I’m sure I’m having difficulty adjusting to being back home, but I haven’t the luxury of figuring that out yet. What is happening, it seems to me now, is that even though I had my eyes open while I was in the Philippines, I have had them tightly shut once I’ve arrived home. It is simply too much to bear. It isn’t just in the Philippines; the poverty is everywhere. I know so many of you have seen it in India and Guatemala and Haiti and Peru and the Dominican Republic and Mexico. And it’s also in its various forms in Florida and DC and Seattle and New York. So many of you have seen it so much more than I have. But seeing it once is all you need for a good shake up.
When I got the packet of information about the child I sponsor in the mail weeks before I left for the Philippines, the little paragraph under Stacey’s photograph told me she likes to swim and help her mother in the kitchen. I don’t know what I thought that meant, exactly. I guess I pictured them living in a house kind of like mine, only a lot smaller, of course. Maybe a Little House on the Prarie-like feel of a house; a one room cabin with a loft for the kids and a fireplace.
I know better now, because I have been there.
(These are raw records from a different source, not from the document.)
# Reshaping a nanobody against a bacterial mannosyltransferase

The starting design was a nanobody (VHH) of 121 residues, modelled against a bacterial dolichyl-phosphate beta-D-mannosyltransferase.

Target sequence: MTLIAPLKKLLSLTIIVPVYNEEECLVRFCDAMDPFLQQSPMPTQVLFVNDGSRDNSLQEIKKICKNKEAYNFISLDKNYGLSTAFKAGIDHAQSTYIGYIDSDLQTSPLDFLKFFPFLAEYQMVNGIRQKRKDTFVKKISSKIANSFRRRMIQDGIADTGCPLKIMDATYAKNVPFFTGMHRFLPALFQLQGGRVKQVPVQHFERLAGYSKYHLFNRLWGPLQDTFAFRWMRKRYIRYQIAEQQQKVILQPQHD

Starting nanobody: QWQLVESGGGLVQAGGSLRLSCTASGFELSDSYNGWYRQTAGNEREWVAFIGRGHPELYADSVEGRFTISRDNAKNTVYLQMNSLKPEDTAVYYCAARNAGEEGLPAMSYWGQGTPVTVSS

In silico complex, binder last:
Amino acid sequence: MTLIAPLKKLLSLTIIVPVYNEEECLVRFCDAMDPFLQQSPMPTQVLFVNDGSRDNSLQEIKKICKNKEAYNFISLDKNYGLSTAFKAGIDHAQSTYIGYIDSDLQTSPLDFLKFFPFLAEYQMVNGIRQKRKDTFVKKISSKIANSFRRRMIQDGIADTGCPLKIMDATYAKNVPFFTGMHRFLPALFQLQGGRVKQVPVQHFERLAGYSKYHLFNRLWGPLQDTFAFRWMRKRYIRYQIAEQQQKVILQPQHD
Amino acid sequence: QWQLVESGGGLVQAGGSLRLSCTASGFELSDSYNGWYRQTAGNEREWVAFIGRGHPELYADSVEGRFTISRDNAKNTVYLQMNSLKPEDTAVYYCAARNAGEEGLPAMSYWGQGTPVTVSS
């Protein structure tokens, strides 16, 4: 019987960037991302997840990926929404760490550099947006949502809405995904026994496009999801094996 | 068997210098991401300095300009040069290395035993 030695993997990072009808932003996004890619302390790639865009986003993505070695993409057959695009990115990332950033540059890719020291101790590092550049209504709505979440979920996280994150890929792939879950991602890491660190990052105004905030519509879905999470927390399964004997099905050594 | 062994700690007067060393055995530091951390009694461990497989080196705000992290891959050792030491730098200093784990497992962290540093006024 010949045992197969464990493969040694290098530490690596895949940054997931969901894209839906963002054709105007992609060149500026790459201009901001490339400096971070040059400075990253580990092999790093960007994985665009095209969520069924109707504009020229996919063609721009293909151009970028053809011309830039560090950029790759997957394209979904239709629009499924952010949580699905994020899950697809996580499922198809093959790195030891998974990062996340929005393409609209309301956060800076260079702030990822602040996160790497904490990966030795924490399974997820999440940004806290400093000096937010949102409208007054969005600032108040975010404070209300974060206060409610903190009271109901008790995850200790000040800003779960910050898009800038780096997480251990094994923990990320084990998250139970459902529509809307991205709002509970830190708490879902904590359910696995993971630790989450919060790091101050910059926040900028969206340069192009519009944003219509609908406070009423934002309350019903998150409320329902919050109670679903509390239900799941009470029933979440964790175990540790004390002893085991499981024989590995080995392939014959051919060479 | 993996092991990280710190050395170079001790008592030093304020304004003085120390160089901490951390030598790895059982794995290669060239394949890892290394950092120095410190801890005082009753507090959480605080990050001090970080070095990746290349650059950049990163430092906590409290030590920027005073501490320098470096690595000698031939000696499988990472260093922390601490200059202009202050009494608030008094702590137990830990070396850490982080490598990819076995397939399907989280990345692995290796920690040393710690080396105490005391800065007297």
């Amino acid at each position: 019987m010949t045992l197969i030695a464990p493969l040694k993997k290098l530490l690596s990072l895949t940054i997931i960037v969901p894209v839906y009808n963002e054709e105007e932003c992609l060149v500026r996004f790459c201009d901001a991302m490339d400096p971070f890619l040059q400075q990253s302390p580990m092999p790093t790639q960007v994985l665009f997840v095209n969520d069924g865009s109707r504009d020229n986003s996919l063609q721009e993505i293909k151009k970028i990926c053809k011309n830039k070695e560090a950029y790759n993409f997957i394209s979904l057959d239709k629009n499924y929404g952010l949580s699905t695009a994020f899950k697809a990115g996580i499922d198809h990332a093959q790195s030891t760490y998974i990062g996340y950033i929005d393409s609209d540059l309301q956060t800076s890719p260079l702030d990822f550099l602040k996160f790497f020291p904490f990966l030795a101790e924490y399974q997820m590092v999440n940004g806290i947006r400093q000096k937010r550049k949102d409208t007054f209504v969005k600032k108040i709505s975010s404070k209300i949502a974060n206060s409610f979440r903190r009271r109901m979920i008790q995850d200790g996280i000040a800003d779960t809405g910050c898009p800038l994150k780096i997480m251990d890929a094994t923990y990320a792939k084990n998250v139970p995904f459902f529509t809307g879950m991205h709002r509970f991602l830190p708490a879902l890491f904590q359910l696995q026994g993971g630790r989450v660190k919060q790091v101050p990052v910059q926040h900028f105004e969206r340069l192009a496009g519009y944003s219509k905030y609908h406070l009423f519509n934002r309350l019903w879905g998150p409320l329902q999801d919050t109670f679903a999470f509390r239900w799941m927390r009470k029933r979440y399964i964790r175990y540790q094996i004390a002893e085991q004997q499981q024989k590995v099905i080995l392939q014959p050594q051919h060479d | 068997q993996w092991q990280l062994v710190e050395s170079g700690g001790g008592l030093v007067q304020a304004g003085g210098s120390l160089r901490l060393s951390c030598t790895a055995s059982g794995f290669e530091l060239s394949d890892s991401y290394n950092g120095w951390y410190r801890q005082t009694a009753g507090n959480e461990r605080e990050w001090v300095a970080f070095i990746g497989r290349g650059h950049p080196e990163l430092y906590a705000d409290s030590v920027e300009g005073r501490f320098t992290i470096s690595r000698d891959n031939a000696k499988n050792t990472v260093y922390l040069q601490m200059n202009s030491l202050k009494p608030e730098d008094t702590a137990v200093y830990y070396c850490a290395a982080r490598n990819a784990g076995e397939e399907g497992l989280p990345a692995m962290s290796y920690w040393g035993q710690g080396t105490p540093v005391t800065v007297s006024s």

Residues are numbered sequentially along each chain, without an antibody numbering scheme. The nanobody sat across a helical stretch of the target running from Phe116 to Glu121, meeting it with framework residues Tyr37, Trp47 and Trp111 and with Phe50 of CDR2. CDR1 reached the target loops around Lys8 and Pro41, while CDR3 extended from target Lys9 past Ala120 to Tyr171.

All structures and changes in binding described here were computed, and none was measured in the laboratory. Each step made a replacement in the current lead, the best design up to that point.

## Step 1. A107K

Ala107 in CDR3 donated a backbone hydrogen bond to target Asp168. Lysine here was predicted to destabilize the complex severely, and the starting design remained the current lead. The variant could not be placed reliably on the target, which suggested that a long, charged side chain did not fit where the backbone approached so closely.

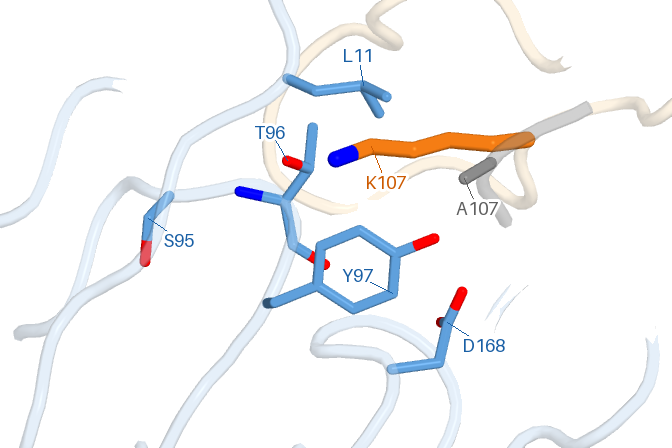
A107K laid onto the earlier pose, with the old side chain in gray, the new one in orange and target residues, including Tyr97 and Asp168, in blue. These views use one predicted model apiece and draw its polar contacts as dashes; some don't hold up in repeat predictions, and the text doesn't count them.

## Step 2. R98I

I have walked down the dirty street to Stacey’s front door. Or at least, to her doorway. I don’t remember there being a door. I have passed through the “kitchen where she helps her mother”. As it turns out, Stacey doesn’t have a kitchen. She has some pots and pans, a few utensils, some rags. You can see it there in the photo – the mop is in her doorway and just to the right of it is where they keep their pots.
There isn’t a kitchen, and I can’t say I don’t know. And so since I’ve been back, I’ve read a whole book just for the fun of it. Also, perhaps, for the escape of it because “she helps her mother in the kitchen” is haunting me. Find me a fiction book. Lose me in a make-believe story, because babies are growing up in this world who have so little and I can’t take the knowledge of it. Slowly, I began to realize that Clara Carter, the heroine of my book, was making a discovery of her own, one that was uncomfortably similar to my own.
“And though I had never known this part of the city, I found I knew this place. I knew it from the pages of Mr. Riis book. This was how the other half lived. They lived here in this place that stank of overripe food and overripe flesh.”
-Siri Mitchell, She Walks in Beauty
It seems that God would not have me run too far away. It seems that He has ways of weaving truth and reality into even our most desperate attempts at fiction and pretend and escape. It seems He would not have me forget. And so I finished my book and I sat in the quiet and I realized I haven’t had much quiet since I’ve returned. The quiet brings memories and memories bring tears. And then I realize all over again Great. I only have melancholy to share with my blog friends. Again.
But I cannot forget the sweet relief and the hope that showed up while I was there, the voice that whispered as I walked through the dirty street to Stacey’s doorway, Come. I want to show you what I’m doing. I want you to see where I’ve been. It was so clear, that voice, that I couldn’t help but smile as I walked. His Spirit brings beautiful into even the darkest places.
He sits with her on that bench while she works her word search filled with the names of the counties in Ohio. He watches her as she chases her dog Aang around on the always-wet pavement. He follows her as she walks into that dark house without a kitchen. He made her and He knows. He knows. She is not forgotten by Him. There is a grace that doesn’t give up and a love that does not turn away.
There is something really familiar about her, the way she is so much like my girls here even though she lives there. I continue to think of her as I peruse this lovely series my friend Amy is doing over at Playing Sublimely called The Mothering Daughters Experience. As I read these posts about what it means to mother daughters, I think of my girls and then I think of Stacey and how, in a very small way, I mother her as well.